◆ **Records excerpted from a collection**
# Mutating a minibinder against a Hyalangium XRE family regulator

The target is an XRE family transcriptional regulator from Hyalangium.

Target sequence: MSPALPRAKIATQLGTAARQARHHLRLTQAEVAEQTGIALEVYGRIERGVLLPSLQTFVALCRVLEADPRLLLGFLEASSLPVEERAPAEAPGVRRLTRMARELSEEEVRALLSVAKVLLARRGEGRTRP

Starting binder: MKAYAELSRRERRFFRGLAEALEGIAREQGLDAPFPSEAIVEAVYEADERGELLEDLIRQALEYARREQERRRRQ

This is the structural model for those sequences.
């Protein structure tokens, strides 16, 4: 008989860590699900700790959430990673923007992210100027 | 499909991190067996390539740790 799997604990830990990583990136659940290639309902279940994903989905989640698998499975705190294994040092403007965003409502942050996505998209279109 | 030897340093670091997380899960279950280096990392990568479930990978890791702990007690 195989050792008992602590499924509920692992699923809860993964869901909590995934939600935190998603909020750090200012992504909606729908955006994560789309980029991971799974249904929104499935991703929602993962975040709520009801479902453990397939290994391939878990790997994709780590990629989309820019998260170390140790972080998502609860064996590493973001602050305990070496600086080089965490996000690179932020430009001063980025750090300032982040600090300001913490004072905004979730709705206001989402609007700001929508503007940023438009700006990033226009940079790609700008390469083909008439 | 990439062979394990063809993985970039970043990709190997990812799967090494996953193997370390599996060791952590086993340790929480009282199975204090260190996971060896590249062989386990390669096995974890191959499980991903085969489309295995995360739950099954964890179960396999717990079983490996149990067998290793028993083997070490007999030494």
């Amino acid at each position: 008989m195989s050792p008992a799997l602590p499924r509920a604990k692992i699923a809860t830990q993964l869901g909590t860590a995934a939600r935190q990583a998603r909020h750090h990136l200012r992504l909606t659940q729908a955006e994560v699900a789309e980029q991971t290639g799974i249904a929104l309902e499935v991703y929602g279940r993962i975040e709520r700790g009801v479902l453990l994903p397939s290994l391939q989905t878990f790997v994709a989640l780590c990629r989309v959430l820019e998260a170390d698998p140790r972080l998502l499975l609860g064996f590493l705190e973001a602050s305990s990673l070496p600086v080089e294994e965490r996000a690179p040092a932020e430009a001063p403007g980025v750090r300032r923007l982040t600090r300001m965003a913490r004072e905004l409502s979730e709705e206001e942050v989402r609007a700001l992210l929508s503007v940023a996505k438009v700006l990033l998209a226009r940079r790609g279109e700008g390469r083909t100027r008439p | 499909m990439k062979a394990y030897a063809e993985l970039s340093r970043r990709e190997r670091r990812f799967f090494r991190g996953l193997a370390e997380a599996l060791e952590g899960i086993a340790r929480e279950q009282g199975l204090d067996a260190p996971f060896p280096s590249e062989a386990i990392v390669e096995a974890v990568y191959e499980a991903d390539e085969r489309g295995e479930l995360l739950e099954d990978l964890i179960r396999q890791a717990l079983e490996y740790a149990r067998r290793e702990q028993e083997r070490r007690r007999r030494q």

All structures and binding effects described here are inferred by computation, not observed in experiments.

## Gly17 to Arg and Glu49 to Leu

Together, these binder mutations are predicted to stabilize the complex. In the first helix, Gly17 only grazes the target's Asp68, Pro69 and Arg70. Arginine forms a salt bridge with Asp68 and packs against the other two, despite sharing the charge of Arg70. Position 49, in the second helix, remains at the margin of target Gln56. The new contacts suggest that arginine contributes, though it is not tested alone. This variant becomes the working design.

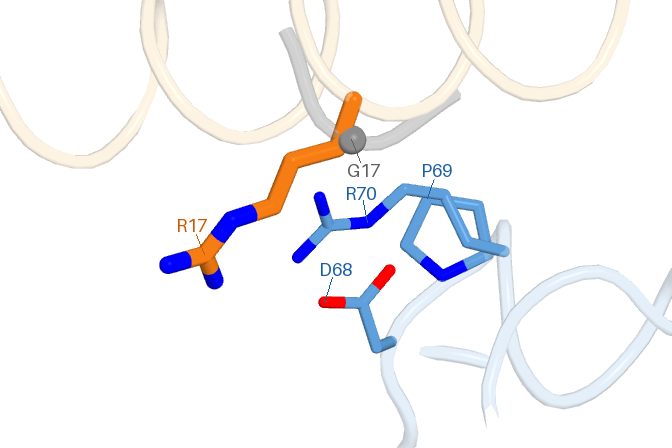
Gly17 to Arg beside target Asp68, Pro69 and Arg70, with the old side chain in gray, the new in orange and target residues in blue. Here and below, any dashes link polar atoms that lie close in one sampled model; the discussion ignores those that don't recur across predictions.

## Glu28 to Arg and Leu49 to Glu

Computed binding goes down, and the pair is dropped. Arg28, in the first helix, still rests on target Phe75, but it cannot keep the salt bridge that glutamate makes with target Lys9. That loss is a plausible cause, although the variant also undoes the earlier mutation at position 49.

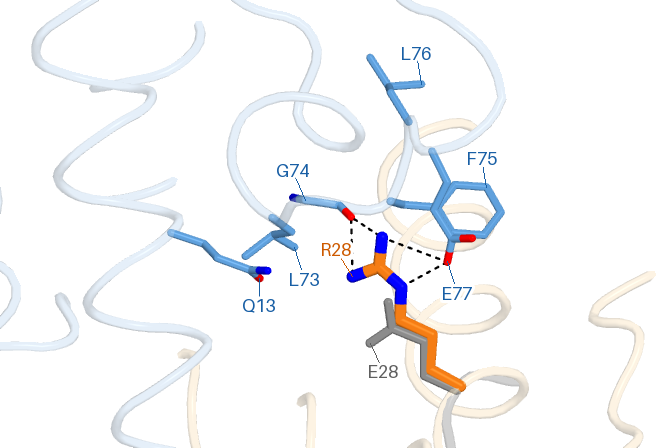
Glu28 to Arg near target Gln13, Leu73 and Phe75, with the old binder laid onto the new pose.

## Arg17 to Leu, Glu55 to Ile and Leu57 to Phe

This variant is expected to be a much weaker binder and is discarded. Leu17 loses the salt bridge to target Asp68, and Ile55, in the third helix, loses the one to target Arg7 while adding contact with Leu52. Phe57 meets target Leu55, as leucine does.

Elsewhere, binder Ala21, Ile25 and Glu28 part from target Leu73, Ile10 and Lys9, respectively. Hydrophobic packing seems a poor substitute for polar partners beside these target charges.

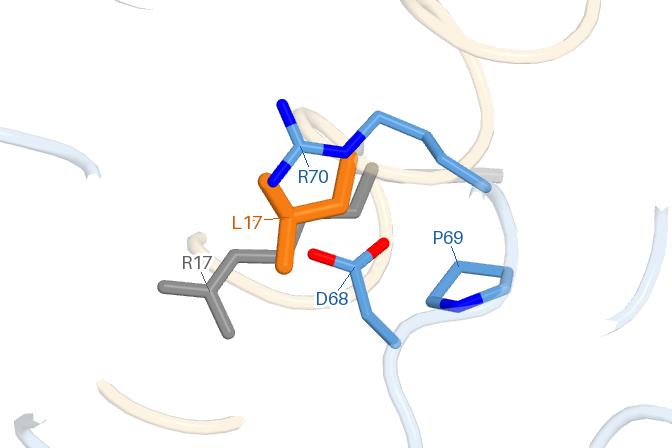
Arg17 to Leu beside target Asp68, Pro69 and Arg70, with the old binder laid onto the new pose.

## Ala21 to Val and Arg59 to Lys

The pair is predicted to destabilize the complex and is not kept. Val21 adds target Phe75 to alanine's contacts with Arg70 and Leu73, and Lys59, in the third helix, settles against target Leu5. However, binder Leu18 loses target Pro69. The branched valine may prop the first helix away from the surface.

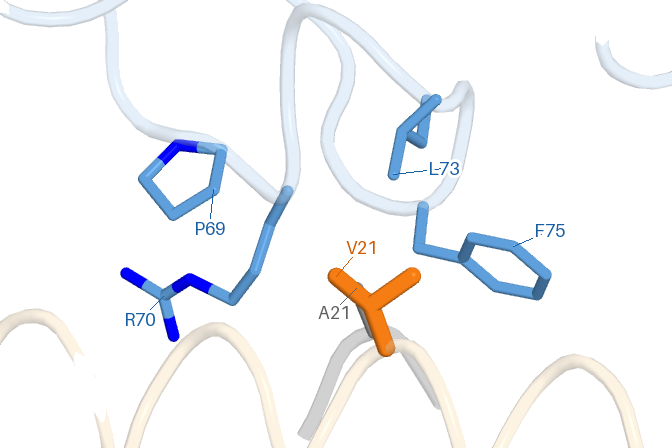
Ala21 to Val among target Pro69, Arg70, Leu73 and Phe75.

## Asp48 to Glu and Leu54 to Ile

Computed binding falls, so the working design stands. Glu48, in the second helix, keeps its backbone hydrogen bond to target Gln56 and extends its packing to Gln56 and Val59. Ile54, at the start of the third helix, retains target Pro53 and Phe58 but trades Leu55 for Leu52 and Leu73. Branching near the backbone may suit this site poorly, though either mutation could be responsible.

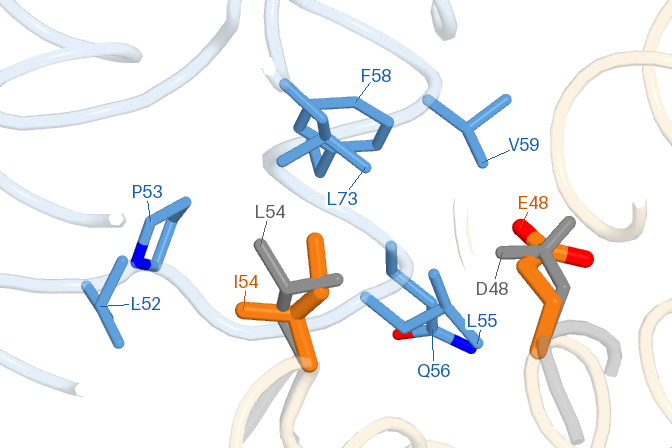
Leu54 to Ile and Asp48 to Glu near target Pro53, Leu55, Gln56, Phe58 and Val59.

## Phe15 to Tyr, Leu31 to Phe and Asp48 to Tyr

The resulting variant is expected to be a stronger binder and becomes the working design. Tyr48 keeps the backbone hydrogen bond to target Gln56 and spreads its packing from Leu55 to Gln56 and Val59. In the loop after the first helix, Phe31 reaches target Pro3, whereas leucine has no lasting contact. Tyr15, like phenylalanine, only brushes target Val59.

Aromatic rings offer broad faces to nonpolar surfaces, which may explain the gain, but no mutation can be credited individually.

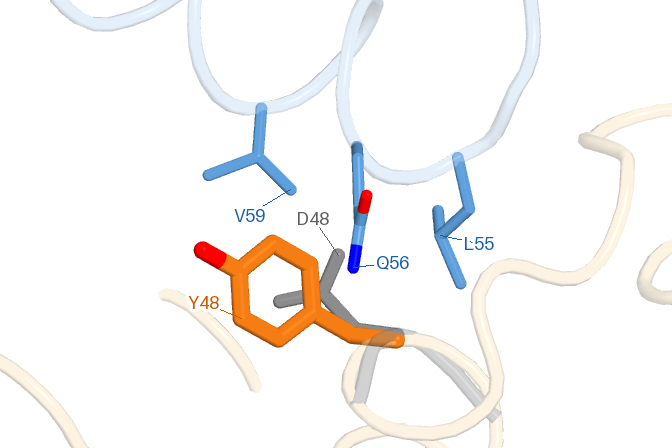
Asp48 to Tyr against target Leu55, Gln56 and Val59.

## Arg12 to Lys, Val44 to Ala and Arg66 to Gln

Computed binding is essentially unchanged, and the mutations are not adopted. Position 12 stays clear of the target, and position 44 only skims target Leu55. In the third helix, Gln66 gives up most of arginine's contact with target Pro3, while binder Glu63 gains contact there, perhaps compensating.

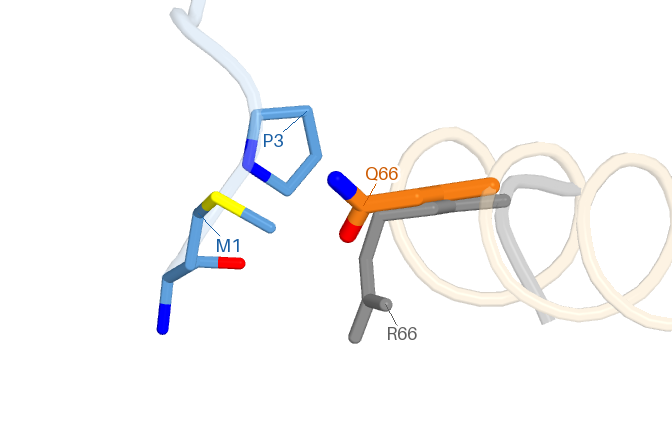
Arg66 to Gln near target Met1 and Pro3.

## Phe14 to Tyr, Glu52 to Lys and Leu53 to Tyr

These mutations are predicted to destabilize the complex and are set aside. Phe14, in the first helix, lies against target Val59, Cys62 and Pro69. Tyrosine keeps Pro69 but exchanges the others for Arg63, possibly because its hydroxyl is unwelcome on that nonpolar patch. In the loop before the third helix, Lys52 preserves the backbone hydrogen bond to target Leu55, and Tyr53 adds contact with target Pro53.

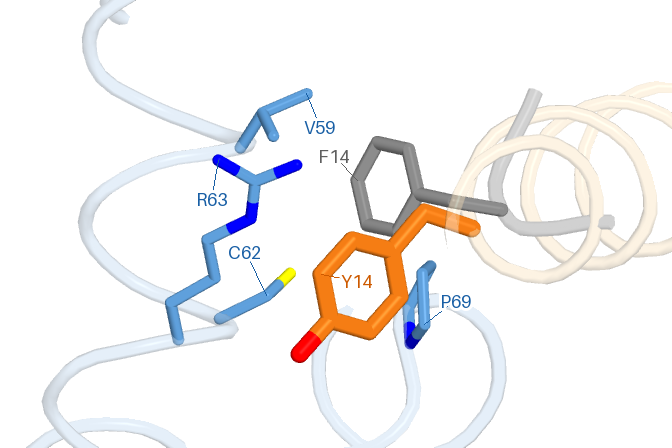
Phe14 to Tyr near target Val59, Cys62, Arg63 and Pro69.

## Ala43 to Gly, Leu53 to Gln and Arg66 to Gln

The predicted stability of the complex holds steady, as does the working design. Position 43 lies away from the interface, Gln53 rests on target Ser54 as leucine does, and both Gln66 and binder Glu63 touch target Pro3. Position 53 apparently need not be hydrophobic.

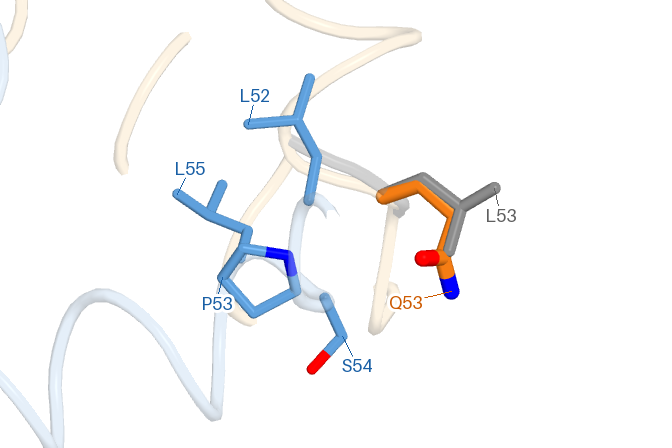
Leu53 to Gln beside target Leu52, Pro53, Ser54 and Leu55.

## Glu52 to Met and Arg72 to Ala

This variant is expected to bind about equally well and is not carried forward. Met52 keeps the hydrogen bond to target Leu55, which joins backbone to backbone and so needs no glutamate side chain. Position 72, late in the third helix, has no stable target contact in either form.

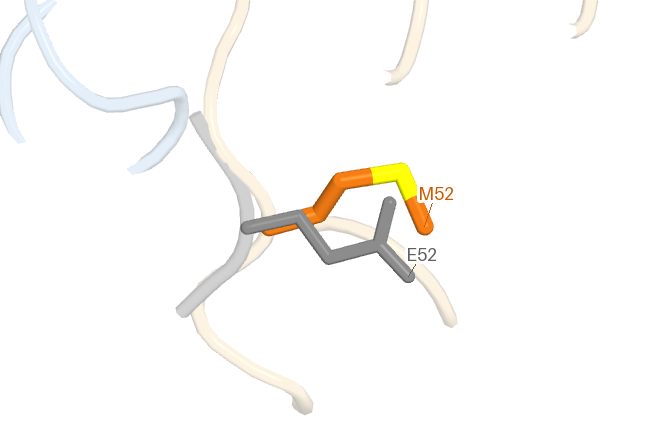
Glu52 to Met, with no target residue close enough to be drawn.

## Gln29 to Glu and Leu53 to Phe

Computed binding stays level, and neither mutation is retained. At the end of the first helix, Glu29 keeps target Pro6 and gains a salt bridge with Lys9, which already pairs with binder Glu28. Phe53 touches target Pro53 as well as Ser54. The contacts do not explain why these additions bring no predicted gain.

◆ **Directions for this task**
When a line above includes the word "explain", please list that line.

◆ **Response to this exercise**
Aromatic rings offer broad faces to nonpolar surfaces, which may explain the gain, but no mutation can be credited individually.
Computed binding stays level, and neither mutation is retained. At the end of the first helix, Glu29 keeps target Pro6 and gains a salt bridge with Lys9, which already pairs with binder Glu28. Phe53 touches target Pro53 as well as Ser54. The contacts do not explain why these additions bring no predicted gain.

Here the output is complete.